**Work item**
Please copy out every line in the entries that includes the word "Amino".

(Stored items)

Content starts

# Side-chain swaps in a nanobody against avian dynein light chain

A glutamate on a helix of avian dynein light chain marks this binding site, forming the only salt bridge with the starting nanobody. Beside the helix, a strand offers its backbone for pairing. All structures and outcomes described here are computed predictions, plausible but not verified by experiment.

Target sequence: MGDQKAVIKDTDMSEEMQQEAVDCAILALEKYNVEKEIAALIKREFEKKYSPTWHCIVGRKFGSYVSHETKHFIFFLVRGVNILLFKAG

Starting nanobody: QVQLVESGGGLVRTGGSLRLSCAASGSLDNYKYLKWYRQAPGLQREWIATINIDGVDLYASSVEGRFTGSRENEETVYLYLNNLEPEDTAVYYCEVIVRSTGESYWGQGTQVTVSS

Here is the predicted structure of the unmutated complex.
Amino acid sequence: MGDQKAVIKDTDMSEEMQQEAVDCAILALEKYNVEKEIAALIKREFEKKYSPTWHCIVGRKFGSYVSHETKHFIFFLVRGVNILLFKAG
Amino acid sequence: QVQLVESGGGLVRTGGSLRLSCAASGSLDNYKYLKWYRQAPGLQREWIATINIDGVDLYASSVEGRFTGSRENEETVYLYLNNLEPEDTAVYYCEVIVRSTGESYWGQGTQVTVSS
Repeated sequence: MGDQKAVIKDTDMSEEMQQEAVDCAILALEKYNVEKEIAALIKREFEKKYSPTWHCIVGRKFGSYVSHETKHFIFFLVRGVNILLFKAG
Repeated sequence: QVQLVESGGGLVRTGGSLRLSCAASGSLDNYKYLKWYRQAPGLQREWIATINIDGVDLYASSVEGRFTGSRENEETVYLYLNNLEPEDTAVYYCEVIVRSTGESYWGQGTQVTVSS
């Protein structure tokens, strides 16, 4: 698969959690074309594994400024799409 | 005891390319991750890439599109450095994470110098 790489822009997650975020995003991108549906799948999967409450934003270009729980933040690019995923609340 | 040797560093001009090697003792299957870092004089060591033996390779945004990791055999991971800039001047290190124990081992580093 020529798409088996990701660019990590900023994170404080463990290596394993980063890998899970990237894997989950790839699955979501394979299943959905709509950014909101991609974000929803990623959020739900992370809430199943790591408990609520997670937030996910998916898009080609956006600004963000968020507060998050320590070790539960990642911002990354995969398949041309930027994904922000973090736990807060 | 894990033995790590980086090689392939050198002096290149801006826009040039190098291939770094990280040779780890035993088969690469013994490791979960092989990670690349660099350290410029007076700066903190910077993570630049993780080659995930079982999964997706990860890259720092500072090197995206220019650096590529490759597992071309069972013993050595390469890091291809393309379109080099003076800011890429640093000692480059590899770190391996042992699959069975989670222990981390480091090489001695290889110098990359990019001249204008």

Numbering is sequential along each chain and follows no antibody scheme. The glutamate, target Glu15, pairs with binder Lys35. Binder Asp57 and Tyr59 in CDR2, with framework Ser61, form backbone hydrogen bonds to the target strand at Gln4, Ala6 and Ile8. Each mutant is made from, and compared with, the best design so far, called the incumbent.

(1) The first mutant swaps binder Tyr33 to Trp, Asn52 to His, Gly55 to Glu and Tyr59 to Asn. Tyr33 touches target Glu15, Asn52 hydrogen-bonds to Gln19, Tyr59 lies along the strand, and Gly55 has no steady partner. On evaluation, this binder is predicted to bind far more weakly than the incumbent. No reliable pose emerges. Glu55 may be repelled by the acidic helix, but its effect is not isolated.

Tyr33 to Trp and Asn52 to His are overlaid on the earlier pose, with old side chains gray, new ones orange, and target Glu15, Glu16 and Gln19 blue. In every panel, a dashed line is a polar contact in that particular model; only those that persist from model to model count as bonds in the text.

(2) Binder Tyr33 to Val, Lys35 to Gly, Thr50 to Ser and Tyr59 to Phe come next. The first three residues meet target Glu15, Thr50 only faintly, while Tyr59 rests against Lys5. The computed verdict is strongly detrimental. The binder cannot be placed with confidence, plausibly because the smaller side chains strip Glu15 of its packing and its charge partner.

Content ends

**Result of the task**
Amino acid sequence: MGDQKAVIKDTDMSEEMQQEAVDCAILALEKYNVEKEIAALIKREFEKKYSPTWHCIVGRKFGSYVSHETKHFIFFLVRGVNILLFKAG
Amino acid sequence: QVQLVESGGGLVRTGGSLRLSCAASGSLDNYKYLKWYRQAPGLQREWIATINIDGVDLYASSVEGRFTGSRENEETVYLYLNNLEPEDTAVYYCEVIVRSTGESYWGQGTQVTVSS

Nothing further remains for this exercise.